Your goal: Restate each entry exactly, without pictures.

Provided records:
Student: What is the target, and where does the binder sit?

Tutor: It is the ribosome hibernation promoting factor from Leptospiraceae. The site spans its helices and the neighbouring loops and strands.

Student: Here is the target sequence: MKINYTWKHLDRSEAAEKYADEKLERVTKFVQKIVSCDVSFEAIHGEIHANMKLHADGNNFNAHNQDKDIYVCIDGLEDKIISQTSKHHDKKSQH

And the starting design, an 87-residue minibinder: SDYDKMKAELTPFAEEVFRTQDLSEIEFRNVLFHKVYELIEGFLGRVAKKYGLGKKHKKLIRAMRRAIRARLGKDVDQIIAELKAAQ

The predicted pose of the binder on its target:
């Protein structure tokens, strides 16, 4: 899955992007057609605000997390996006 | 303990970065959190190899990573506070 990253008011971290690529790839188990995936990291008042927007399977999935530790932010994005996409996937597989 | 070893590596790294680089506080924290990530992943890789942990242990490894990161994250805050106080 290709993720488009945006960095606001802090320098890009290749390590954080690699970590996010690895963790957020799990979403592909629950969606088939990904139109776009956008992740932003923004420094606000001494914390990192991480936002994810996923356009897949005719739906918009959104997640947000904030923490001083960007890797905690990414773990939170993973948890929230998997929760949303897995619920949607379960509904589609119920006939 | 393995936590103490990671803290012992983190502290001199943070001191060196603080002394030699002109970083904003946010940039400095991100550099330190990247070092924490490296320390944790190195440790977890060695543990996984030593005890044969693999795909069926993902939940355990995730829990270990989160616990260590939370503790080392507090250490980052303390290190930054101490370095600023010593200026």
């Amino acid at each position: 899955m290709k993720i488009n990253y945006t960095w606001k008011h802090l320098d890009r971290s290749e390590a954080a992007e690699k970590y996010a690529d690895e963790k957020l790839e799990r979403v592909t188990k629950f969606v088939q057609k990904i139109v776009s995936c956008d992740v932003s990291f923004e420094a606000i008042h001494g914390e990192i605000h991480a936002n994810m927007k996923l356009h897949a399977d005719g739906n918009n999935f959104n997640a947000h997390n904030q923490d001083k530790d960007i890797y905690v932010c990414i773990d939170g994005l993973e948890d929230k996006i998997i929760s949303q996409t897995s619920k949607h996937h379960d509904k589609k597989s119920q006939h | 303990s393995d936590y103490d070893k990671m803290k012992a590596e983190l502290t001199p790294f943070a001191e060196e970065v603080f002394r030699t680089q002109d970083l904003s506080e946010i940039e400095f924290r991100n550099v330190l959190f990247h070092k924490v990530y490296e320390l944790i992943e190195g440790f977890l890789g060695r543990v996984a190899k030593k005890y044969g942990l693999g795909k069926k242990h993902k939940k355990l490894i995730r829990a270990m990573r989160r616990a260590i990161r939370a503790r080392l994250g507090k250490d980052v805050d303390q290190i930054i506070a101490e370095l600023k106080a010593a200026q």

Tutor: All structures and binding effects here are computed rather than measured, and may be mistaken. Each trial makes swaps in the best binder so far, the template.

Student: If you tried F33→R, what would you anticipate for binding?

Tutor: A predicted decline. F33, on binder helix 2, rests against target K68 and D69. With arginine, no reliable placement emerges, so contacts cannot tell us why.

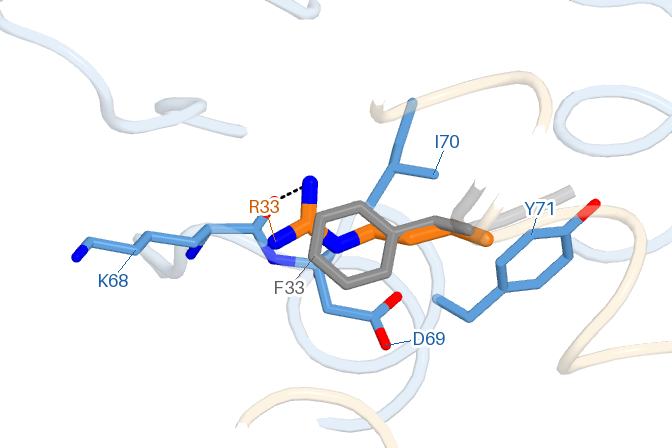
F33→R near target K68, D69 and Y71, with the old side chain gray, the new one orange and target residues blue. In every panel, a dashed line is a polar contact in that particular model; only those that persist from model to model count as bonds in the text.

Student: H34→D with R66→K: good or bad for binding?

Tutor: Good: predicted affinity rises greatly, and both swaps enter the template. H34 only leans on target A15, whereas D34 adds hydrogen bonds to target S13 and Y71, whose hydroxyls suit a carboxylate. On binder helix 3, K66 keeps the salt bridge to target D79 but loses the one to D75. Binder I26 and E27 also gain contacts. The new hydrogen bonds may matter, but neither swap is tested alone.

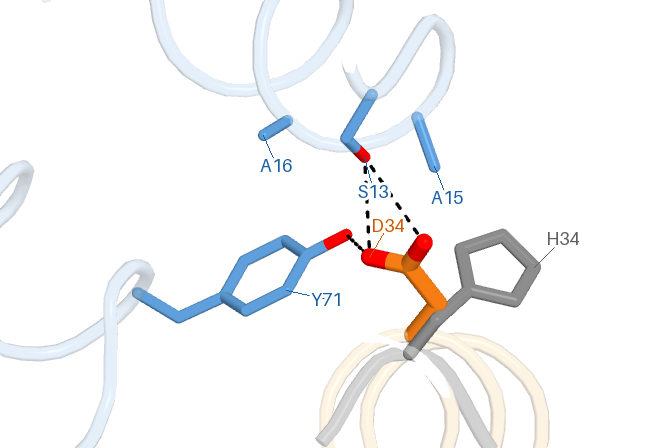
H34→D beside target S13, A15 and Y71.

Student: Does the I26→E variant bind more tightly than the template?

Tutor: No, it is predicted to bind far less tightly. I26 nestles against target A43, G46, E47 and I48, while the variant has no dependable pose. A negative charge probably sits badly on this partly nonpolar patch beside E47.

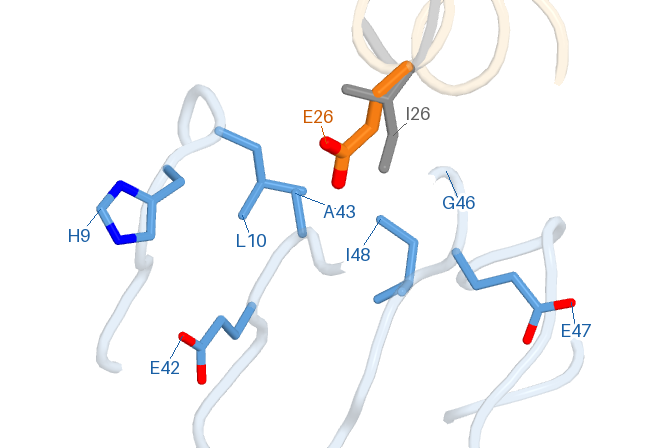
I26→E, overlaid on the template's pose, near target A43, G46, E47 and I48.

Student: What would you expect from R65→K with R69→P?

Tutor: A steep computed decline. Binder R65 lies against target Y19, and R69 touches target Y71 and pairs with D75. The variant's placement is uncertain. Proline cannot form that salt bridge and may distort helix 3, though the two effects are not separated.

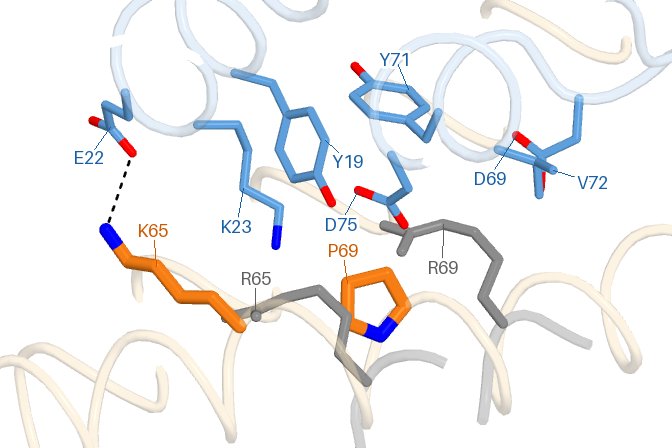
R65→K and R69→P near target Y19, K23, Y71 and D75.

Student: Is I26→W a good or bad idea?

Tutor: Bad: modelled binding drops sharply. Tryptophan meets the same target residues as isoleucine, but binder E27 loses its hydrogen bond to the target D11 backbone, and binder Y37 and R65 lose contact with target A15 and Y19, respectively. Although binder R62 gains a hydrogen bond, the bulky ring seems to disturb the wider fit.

Response area:
Student: What is the target, and where does the binder sit?

Tutor: It is the ribosome hibernation promoting factor from Leptospiraceae. The site spans its helices and the neighbouring loops and strands.

Student: Here is the target sequence: MKINYTWKHLDRSEAAEKYADEKLERVTKFVQKIVSCDVSFEAIHGEIHANMKLHADGNNFNAHNQDKDIYVCIDGLEDKIISQTSKHHDKKSQH

And the starting design, an 87-residue minibinder: SDYDKMKAELTPFAEEVFRTQDLSEIEFRNVLFHKVYELIEGFLGRVAKKYGLGKKHKKLIRAMRRAIRARLGKDVDQIIAELKAAQ

The predicted pose of the binder on its target:
């Protein structure tokens, strides 16, 4: 899955992007057609605000997390996006 | 303990970065959190190899990573506070 990253008011971290690529790839188990995936990291008042927007399977999935530790932010994005996409996937597989 | 070893590596790294680089506080924290990530992943890789942990242990490894990161994250805050106080 290709993720488009945006960095606001802090320098890009290749390590954080690699970590996010690895963790957020799990979403592909629950969606088939990904139109776009956008992740932003923004420094606000001494914390990192991480936002994810996923356009897949005719739906918009959104997640947000904030923490001083960007890797905690990414773990939170993973948890929230998997929760949303897995619920949607379960509904589609119920006939 | 393995936590103490990671803290012992983190502290001199943070001191060196603080002394030699002109970083904003946010940039400095991100550099330190990247070092924490490296320390944790190195440790977890060695543990996984030593005890044969693999795909069926993902939940355990995730829990270990989160616990260590939370503790080392507090250490980052303390290190930054101490370095600023010593200026």
């Amino acid at each position: 899955m290709k993720i488009n990253y945006t960095w606001k008011h802090l320098d890009r971290s290749e390590a954080a992007e690699k970590y996010a690529d690895e963790k957020l790839e799990r979403v592909t188990k629950f969606v088939q057609k990904i139109v776009s995936c956008d992740v932003s990291f923004e420094a606000i008042h001494g914390e990192i605000h991480a936002n994810m927007k996923l356009h897949a399977d005719g739906n918009n999935f959104n997640a947000h997390n904030q923490d001083k530790d960007i890797y905690v932010c990414i773990d939170g994005l993973e948890d929230k996006i998997i929760s949303q996409t897995s619920k949607h996937h379960d509904k589609k597989s119920q006939h | 303990s393995d936590y103490d070893k990671m803290k012992a590596e983190l502290t001199p790294f943070a001191e060196e970065v603080f002394r030699t680089q002109d970083l904003s506080e946010i940039e400095f924290r991100n550099v330190l959190f990247h070092k924490v990530y490296e320390l944790i992943e190195g440790f977890l890789g060695r543990v996984a190899k030593k005890y044969g942990l693999g795909k069926k242990h993902k939940k355990l490894i995730r829990a270990m990573r989160r616990a260590i990161r939370a503790r080392l994250g507090k250490d980052v805050d303390q290190i930054i506070a101490e370095l600023k106080a010593a200026q």

Tutor: All structures and binding effects here are computed rather than measured, and may be mistaken. Each trial makes swaps in the best binder so far, the template.

Student: If you tried F33→R, what would you anticipate for binding?

Tutor: A predicted decline. F33, on binder helix 2, rests against target K68 and D69. With arginine, no reliable placement emerges, so contacts cannot tell us why.

F33→R near target K68, D69 and Y71, with the old side chain gray, the new one orange and target residues blue. In every panel, a dashed line is a polar contact in that particular model; only those that persist from model to model count as bonds in the text.

Student: H34→D with R66→K: good or bad for binding?

Tutor: Good: predicted affinity rises greatly, and both swaps enter the template. H34 only leans on target A15, whereas D34 adds hydrogen bonds to target S13 and Y71, whose hydroxyls suit a carboxylate. On binder helix 3, K66 keeps the salt bridge to target D79 but loses the one to D75. Binder I26 and E27 also gain contacts. The new hydrogen bonds may matter, but neither swap is tested alone.

H34→D beside target S13, A15 and Y71.

Student: Does the I26→E variant bind more tightly than the template?

Tutor: No, it is predicted to bind far less tightly. I26 nestles against target A43, G46, E47 and I48, while the variant has no dependable pose. A negative charge probably sits badly on this partly nonpolar patch beside E47.

I26→E, overlaid on the template's pose, near target A43, G46, E47 and I48.

Student: What would you expect from R65→K with R69→P?

Tutor: A steep computed decline. Binder R65 lies against target Y19, and R69 touches target Y71 and pairs with D75. The variant's placement is uncertain. Proline cannot form that salt bridge and may distort helix 3, though the two effects are not separated.

R65→K and R69→P near target Y19, K23, Y71 and D75.

Student: Is I26→W a good or bad idea?

Tutor: Bad: modelled binding drops sharply. Tryptophan meets the same target residues as isoleucine, but binder E27 loses its hydrogen bond to the target D11 backbone, and binder Y37 and R65 lose contact with target A15 and Y19, respectively. Although binder R62 gains a hydrogen bond, the bulky ring seems to disturb the wider fit.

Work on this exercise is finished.